ECLI:NL:RBDHA:2013:16068
Rechtbank Den Haag
- Eerste aanleg - enkelvoudig
- J.T.H. Zimmerman
- Rechtspraak.nl
Onrechtmatige inbewaringstelling van een au pair zonder redelijk vermoeden van illegaal verblijf
In deze zaak heeft de Rechtbank Den Haag op 8 mei 2013 uitspraak gedaan over de onrechtmatigheid van de inbewaringstelling van eiseres, een Filippijnse vrouw, die op 18 april 2013 in bewaring was gesteld op grond van de Vreemdelingenwet. Eiseres had beroep ingesteld tegen deze maatregel, waarbij zij stelde dat er geen redelijk vermoeden van illegaal verblijf bestond ten tijde van haar staandehouding. De rechtbank oordeelde dat de controle, die door de verbalisanten werd uitgevoerd onder het mom van een 'au pair-controle', niet gericht was op het opsporen van illegale au pairs.

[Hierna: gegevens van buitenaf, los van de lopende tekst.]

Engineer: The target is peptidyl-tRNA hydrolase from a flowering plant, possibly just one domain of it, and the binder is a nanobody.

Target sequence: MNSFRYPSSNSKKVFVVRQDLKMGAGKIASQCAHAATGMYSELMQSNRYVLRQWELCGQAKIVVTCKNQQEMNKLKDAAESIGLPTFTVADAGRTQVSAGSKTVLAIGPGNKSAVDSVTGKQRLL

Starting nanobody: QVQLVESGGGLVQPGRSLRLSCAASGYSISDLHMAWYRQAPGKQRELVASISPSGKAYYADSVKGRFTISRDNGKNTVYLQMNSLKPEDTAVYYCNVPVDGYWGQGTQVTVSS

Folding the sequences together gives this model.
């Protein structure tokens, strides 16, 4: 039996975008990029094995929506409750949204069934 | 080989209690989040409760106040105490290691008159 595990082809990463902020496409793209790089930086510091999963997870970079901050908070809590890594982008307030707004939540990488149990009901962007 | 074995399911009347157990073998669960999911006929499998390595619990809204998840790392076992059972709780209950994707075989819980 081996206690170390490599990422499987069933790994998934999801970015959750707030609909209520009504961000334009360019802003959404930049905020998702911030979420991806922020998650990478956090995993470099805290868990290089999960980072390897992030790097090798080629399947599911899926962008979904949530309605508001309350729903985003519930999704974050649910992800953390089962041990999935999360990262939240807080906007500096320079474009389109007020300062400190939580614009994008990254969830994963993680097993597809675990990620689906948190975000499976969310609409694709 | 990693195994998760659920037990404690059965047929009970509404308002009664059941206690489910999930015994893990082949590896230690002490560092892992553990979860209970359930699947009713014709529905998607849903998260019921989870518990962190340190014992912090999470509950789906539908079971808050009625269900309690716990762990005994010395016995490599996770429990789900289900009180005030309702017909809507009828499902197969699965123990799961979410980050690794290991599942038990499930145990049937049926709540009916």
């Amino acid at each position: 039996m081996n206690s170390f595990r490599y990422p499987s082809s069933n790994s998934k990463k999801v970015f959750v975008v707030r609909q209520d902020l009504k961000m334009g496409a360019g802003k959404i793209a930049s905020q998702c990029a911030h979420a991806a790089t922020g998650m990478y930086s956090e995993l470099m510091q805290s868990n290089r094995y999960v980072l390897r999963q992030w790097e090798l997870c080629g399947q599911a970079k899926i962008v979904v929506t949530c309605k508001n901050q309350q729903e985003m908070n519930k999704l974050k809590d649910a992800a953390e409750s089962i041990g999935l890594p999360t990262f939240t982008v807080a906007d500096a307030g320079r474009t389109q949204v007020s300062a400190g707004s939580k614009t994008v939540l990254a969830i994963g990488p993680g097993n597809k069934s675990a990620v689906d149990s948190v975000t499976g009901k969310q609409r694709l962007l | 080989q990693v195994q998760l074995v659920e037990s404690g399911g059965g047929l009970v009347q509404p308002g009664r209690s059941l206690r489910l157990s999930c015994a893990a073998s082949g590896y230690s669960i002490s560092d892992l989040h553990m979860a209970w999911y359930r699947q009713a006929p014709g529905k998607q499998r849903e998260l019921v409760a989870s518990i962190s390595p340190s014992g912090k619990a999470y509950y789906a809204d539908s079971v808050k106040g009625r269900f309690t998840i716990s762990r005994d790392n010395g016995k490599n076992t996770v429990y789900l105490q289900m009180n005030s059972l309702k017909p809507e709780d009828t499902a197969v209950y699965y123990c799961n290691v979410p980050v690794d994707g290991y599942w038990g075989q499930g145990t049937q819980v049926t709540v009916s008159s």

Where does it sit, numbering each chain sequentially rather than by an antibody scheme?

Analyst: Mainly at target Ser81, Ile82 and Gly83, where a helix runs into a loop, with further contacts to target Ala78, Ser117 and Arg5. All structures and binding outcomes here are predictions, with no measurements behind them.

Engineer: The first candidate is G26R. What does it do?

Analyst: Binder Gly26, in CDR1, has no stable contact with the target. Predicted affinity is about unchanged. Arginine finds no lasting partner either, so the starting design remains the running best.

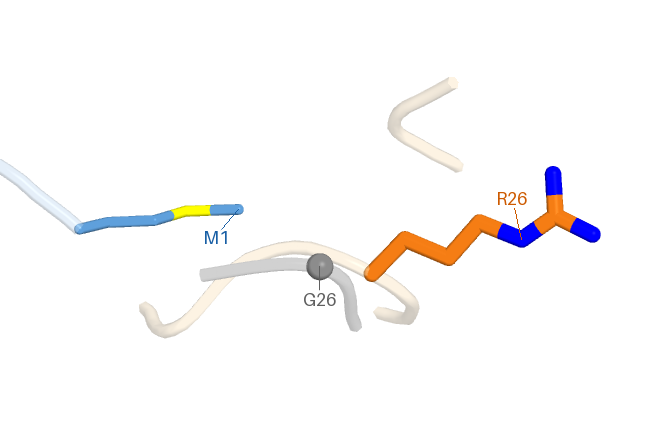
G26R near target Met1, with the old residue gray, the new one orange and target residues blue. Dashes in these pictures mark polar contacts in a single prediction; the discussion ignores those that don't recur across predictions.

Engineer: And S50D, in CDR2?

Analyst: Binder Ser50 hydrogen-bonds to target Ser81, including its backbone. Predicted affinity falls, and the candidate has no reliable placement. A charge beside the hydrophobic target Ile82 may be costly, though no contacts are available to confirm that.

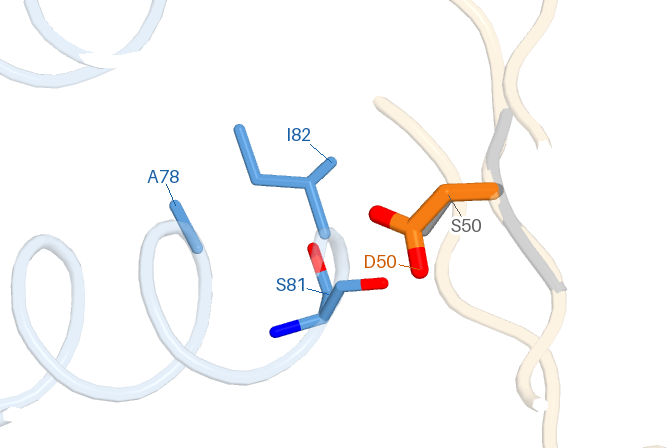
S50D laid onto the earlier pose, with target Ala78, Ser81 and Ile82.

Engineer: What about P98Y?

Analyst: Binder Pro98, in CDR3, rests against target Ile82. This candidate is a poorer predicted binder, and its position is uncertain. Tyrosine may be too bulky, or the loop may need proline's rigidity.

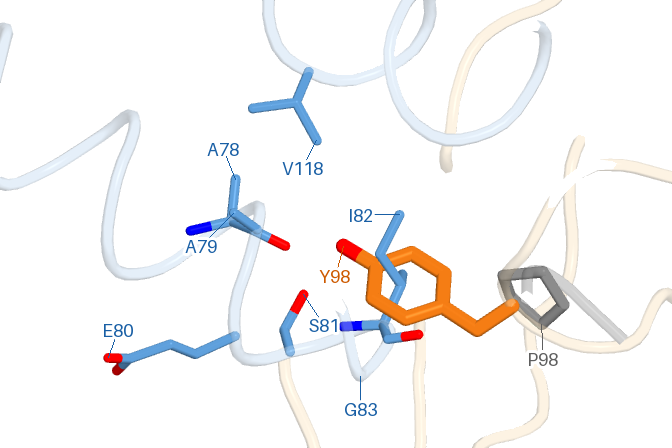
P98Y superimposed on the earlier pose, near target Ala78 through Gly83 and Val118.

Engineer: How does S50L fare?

De rechtbank concludeerde dat de omstandigheden waaronder eiseres was staande gehouden, onvoldoende waren om een redelijk vermoeden van illegaal verblijf te rechtvaardigen. De rechtbank stelde vast dat de verbalisanten geen eerdere incidenten van illegale au pairs op het adres van eiseres hadden aangetroffen en dat de controle niet bedoeld was om illegaal verblijf te onderzoeken. Hierdoor was de staandehouding onrechtmatig, wat op zijn beurt de inbewaringstelling onrechtmatig maakte. De rechtbank oordeelde dat de belangen die met de bewaring gediend waren, niet in redelijke verhouding stonden tot de ernst van het gebrek in de procedure. De rechtbank verklaarde het beroep gegrond en kende eiseres een schadevergoeding toe voor de onterecht ondergane vrijheidsontneming, alsook een vergoeding voor de proceskosten. De uitspraak benadrukt de noodzaak van een objectieve basis voor het vermoeden van illegaal verblijf bij het toepassen van vrijheidsontnemende maatregelen.